Polémique autour du génocide arménien
Le Parlement européen se prononce ce mercredi sur une résolution qui appelle Ankara à reconnaître le génocide arménien. Le président turc Recep Tayyip Erdoğan avait auparavant réfuté les propos du pape, les jugeant "absurdes". La Turquie montre une fois de plus qu'elle n'est pas prête à intégrer l'UE, estiment certains commentateurs. D'autres critiquent le caractère unilatéral des accusations de génocide.
Une raison de plus contre l'adhésion de la Turquie à l'UE
Les réticences d'Ankara à reconnaître le génocide arménien constituent l'occasion de mettre un terme au processus d'adhésion de la Turquie à l'UE, estime le quotidien libéral-conservateur Corriere della Sera : "Il est temps de reconnaître que la Turquie ne peut intégrer l'UE et de dire clairement que les raisons à cela sont profondément laïques et politiques. La Turquie se considère aujourd'hui comme une puissance régionale. En tant que telle, elle n'est pas prête à contenir ses aspirations et ses ambitions au sein du cadre défini par les intérêts partagés par les pays européens. De ce point de vue, elle ne peut d'aucune façon être assimilée à un simple pays membre de l'Union. Avec la Turquie, il faudra trouver un mode relationnel important et riche de contenus, mais différent d'une adhésion à l'UE. Une telle perspective permettrait de clarifier et de simplifier les choses, y compris la critique du génocide arménien."

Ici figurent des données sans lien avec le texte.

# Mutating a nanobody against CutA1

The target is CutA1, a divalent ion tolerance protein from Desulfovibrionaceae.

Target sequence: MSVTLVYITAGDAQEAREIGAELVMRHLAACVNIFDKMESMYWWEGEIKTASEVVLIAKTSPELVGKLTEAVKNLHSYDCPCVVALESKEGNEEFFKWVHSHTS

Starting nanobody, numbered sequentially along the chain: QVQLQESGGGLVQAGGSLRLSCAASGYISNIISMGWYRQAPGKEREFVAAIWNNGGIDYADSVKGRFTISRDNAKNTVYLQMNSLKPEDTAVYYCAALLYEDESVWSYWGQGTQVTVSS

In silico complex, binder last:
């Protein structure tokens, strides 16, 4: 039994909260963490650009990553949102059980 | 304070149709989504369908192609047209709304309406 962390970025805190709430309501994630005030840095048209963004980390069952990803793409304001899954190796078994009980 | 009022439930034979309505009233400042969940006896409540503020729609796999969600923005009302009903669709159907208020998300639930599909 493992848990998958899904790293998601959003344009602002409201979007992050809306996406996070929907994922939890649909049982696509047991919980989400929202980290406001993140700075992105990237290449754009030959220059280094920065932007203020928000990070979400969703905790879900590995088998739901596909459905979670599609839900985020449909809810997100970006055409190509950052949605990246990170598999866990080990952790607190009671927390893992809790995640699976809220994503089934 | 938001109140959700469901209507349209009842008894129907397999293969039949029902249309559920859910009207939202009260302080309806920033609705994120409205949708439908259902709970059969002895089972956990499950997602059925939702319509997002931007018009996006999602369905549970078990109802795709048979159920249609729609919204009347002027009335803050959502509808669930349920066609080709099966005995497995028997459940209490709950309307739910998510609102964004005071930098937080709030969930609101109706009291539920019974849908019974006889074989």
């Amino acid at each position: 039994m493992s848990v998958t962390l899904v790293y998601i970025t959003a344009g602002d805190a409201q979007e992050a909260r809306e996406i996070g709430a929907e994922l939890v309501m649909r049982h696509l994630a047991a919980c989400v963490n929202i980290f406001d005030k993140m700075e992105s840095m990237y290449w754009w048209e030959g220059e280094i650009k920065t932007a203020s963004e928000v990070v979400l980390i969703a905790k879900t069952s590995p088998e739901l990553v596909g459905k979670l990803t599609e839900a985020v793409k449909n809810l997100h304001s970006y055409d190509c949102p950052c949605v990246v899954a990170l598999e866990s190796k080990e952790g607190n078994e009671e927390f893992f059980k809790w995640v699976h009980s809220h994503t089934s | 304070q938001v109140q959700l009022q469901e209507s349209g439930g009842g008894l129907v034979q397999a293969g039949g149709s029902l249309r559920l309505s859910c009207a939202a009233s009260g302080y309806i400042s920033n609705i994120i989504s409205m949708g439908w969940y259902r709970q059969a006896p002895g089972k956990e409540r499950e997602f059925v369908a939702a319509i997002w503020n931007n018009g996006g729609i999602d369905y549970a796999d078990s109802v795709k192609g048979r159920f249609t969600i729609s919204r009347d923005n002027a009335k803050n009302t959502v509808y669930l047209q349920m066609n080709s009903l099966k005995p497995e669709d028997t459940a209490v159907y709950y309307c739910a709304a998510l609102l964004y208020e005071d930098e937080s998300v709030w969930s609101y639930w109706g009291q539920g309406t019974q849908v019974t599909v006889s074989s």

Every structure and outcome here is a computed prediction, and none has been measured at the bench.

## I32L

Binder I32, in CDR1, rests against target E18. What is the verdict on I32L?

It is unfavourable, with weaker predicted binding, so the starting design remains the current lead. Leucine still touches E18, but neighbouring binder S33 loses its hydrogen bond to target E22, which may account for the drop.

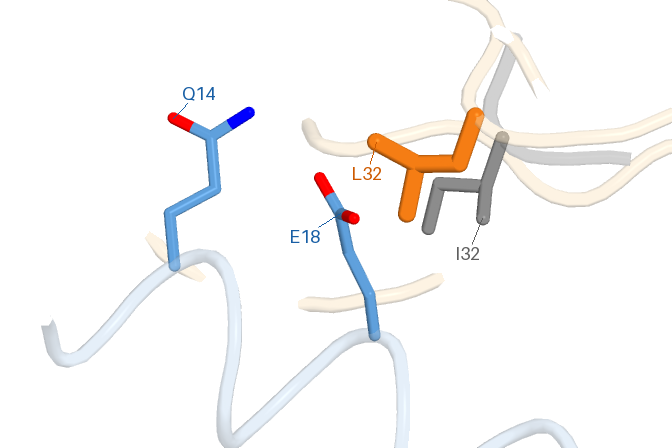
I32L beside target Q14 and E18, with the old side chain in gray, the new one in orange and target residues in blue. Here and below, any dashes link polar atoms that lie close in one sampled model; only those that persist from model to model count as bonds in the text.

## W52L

Les chrétiens n'ont pas été les seules victimes
Le commentaire du pape sur le génocide arménien élude le fait que la chute de l'Empire ottoman a connu d'autres massacres, notamment ceux de musulmans, perpétrés par les Russes, souligne le quotidien libéral anglophone Hürriyet Daily News : "Toutes ces horreurs se sont produites à un moment où cette région du monde traversait une période bien sombre, caractérisée par le délabrement douloureux d'un empire et par des combats sans pitié pour en contrôler les territoires. Nous autres musulmans avons terriblement souffert, et infligé aussi de terribles souffrances à d'autres, notamment les Arméniens. Ce sont ces évènements douloureux pour les deux camps, qui expliquent le réflexe aussi réactionnaire des Turcs face aux déclarations sur le 'génocide arménien'. Ils ont le sentiment que les Arméniens sont les seules victimes prises en compte. Pour résoudre cette énigme, nous devons travailler en Turquie à sensibiliser à la tragédie des Ottomans arméniens. En contrepartie, le monde peut nous aider à cultiver le souvenir de la tragédie qu'ont connue les Ottomans musulmans."
Le pape François donne une voix aux Arméniens
Par ses propos sur cette question politique délicate, le souverain pontife a donné à la souffrance des Arméniens l'attention que celle-ci méritait, écrit le quotidien de centre-gauche El País, saluant le pontificat de François. En l'espace de quelques mois, celui-ci aurait fait du Vatican "un acteur influent de la politique internationale, comme on ne l'avait plus vu depuis le début du pontificat de Jean Paul II. Après des années, la voix du pape est à nouveau entendue par les décideurs de la planète. … Le chef de l'Eglise catholique est l'un des dirigeants mondiaux les plus en vue et il se sert de ce poids pour aborder des questions d'importance internationale. Le génocide arménien en est un bon exemple. Sans son plaidoyer de dimanche, la commémoration des 100 ans de ce drame, l'un des plus sombres épisodes du XXe siècle, n'aurait jamais bénéficié d'autant d'attention. Dans un monde par trop bruyant, nous avons besoin de voix influentes qui, comme aujourd'hui, ont le mérite d'être entendues."